Last Wednesday, the Black Liberation Collective held their first event for the academic 2016/17 year, titled Welcome Black. The event welcomed black students to the University of Toronto community, and invited them into the BLC. Discussions revolving around what it means to be black at U of T took place, with attendees detailing their personal experiences with anti-blackness and anti-black racism at the three campuses. There were also competitions and games, such as Black Family Feud.

The BLC is a loose collective of black students, from all three U of T campuses. These students come together to work on issues of systemic anti-black racism within and outside the institution. They also work on how to deal with anti-blackness at the university, and encourage black students to enrich their experience at U of T.

The Medium spoke to Hashim Yusuf, a committee member of the BLC and third-year criminology student, to learn more about the collective.

The BLC was formed when a few students came together to host an event called Being Black at U of T. The purpose of this event was for students to come together and talk about what it means to be black at U of T, and the challenges they face.

But when this event occurred, a lot of students attended from all three campuses, and several interesting and thought-provoking topics were brought up. As a result of that event, the BLC was formed.

Apart from the Being Black at U of T event, the BLC also holds town hall meetings, works on the demands they give to the university, and engages in other activities to eradicate anti-blackness and racism at the University of Toronto.

One of the BLC’s beliefs is that black students have the right to receive an education without having to deal with any anti-blackness or racism. This is a right they believe black students are not given, and as a result, they feel that the current education system is an unfair system. The BLC has come together to change this.
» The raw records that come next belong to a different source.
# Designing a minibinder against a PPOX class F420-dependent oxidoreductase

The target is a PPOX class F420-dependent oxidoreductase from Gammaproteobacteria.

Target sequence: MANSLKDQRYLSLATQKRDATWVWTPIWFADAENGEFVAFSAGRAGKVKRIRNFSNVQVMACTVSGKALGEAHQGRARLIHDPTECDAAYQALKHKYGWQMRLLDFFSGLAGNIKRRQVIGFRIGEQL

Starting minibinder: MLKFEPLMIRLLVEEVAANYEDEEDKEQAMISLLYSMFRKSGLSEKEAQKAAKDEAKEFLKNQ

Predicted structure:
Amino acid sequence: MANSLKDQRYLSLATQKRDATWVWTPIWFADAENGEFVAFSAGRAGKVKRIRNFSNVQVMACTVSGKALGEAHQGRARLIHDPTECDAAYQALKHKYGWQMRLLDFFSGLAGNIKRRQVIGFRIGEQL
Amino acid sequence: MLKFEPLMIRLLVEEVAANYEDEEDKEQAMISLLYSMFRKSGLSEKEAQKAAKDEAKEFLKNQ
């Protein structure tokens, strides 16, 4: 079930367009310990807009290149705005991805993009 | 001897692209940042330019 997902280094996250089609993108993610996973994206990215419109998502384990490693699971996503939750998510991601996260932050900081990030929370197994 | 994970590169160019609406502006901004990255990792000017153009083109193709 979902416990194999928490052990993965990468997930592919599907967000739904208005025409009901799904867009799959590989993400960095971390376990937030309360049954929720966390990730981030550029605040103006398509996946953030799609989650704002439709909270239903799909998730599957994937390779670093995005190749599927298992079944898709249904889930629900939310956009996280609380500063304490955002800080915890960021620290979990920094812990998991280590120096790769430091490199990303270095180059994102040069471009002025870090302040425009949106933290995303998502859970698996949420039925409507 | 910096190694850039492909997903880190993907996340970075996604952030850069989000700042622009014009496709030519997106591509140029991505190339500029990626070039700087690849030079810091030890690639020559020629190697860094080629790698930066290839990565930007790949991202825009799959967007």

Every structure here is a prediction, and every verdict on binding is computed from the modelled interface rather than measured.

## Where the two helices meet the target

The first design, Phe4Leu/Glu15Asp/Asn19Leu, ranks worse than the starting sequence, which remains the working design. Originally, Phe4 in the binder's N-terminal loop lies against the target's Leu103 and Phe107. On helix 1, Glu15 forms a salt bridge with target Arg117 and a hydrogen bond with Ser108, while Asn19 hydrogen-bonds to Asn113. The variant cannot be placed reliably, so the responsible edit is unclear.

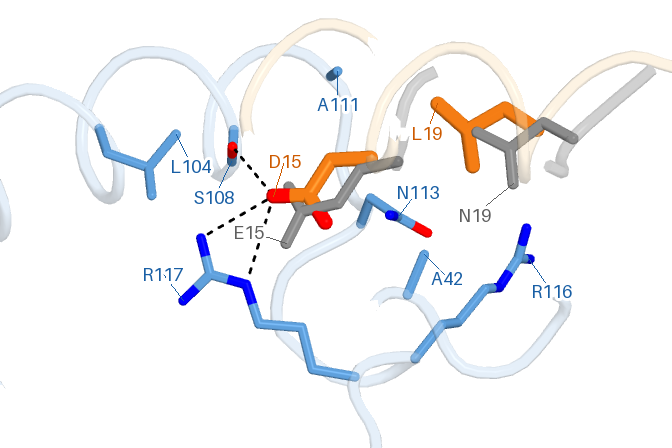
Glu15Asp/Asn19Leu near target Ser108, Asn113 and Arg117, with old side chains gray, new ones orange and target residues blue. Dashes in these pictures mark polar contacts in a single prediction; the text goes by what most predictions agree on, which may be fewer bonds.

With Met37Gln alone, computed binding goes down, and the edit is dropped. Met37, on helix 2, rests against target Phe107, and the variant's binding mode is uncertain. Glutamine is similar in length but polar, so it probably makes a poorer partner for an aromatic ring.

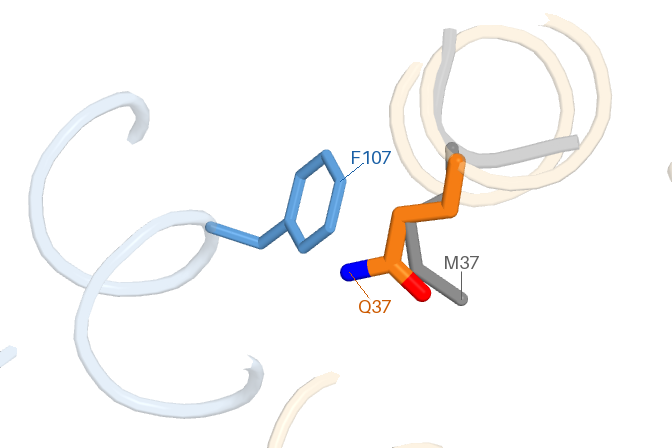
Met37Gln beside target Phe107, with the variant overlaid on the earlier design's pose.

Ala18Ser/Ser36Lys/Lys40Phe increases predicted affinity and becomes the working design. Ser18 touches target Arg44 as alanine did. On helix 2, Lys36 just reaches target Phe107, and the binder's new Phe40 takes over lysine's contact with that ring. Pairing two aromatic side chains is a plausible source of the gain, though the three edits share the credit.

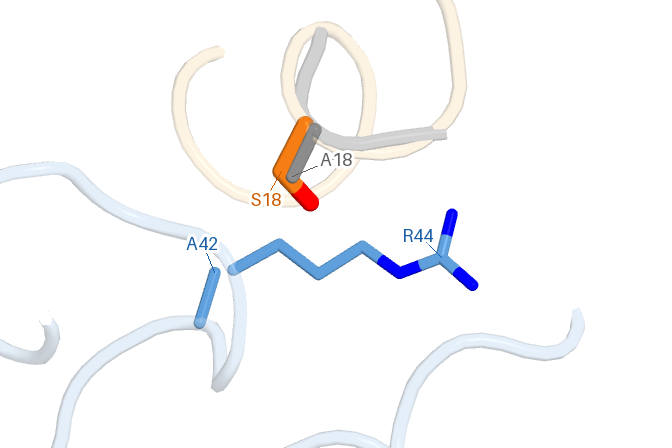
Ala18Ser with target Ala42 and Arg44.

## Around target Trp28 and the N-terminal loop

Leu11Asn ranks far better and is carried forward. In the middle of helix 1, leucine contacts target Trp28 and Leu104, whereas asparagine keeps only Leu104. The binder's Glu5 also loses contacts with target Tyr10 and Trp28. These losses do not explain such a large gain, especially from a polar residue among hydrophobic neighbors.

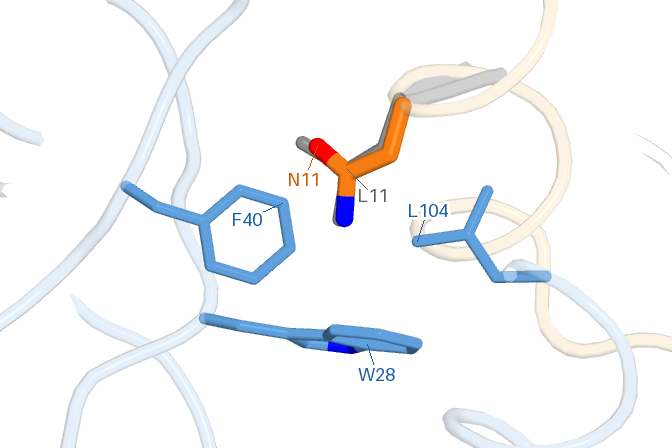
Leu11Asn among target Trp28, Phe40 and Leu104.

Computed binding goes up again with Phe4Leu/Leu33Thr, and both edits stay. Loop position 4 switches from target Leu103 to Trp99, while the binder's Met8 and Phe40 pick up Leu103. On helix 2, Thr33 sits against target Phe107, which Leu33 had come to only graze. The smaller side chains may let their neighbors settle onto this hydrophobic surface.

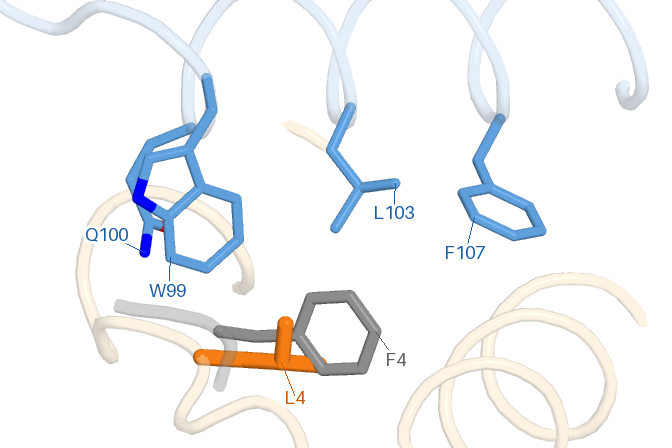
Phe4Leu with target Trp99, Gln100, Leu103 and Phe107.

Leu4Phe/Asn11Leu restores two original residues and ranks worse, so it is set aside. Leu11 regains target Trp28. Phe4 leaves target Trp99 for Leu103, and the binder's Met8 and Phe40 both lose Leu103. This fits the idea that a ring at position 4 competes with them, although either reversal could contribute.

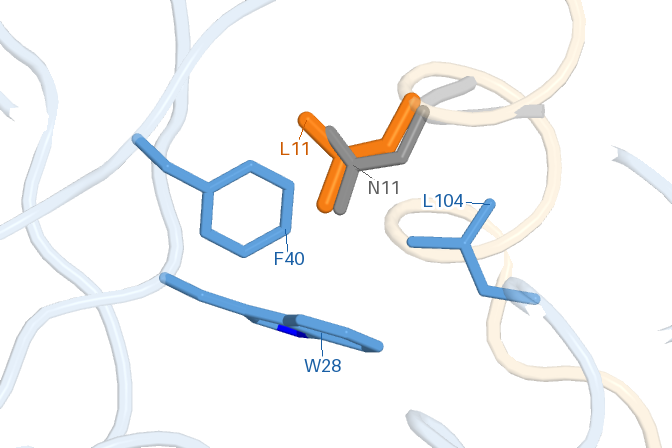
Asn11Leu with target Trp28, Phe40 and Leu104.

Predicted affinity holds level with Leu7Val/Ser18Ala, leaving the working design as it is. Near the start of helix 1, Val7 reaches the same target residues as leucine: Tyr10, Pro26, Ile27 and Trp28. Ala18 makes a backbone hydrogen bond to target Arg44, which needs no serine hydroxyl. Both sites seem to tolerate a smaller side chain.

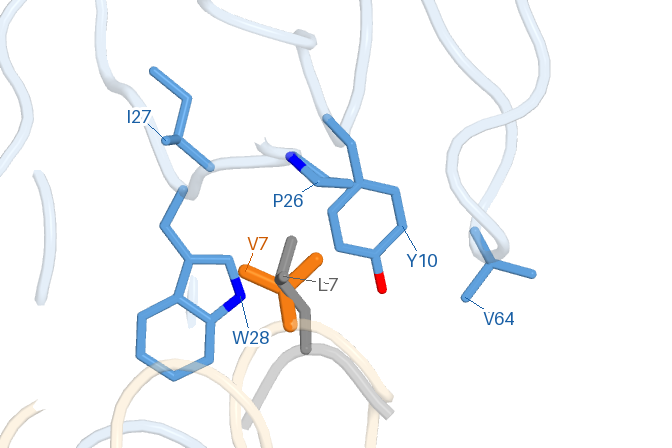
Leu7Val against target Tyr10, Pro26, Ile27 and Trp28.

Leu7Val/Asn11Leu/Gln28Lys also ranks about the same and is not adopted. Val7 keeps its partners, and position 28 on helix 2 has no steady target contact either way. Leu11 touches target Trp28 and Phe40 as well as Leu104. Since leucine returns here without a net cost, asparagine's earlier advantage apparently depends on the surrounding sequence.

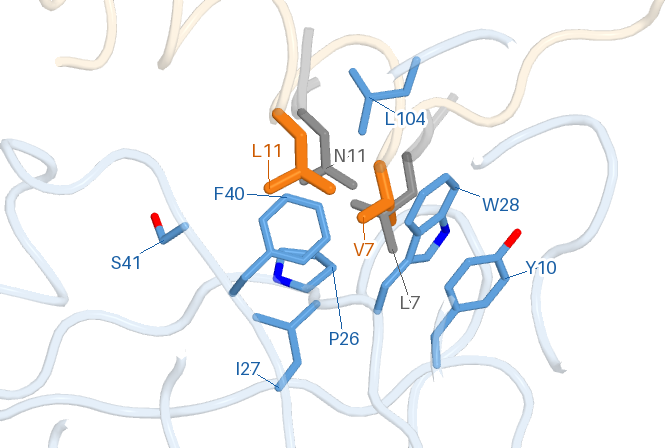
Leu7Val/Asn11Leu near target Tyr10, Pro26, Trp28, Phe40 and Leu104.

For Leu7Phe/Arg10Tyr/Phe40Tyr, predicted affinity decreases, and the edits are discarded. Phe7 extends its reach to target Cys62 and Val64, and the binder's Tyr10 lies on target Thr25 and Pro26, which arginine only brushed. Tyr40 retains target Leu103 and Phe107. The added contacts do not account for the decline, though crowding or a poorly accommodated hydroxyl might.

The BLC’s aims for this year are to develop the nine demands they have for the university. According to Yusuf, the BLC believes that if these demands are implemented, they will eliminate anti-blackness and racism from the university.

One of the demands is to increase the funding provided to the Transitional Year Programme. This program was envisioned by the black community of the St. George campus a few decades ago. It is a year-long bridging program that supports students who may not have done well in high school when they transferred to U of T. The program is equity-focused, and aims to support students who may find the transition to university difficult.

However, according to Yusuf, the funding for the program has been reduced repeatedly each year. The program is run out of a building, located at 123 St. George Street, in the corner of campus, with a broken elevator, and is inaccessible to students.

Another one of the BLC’s demands is for the university to introduce an independent African and Caribbean studies department.

The BLC feels this is important because, as of now, courses on African and Caribbean history are mostly taught by white professors. They would prefer these courses be taught by black professors who have a history with these issues.

According to the U of T BLC chapter’s website, other demands include addressing the lower proportion of black students, especially in professional and graduate programs, establishing mandatory equity training for U of T members (including faculty, students and administration), increasing the number of funding opportunities available for black students, and providing free education at U of T for black and indigenous students.

According to Yusuf, the BLC doesn’t have any executives this year, because it’s not an official organization. However, the BLC is run by a student committee made up of students from all three campuses.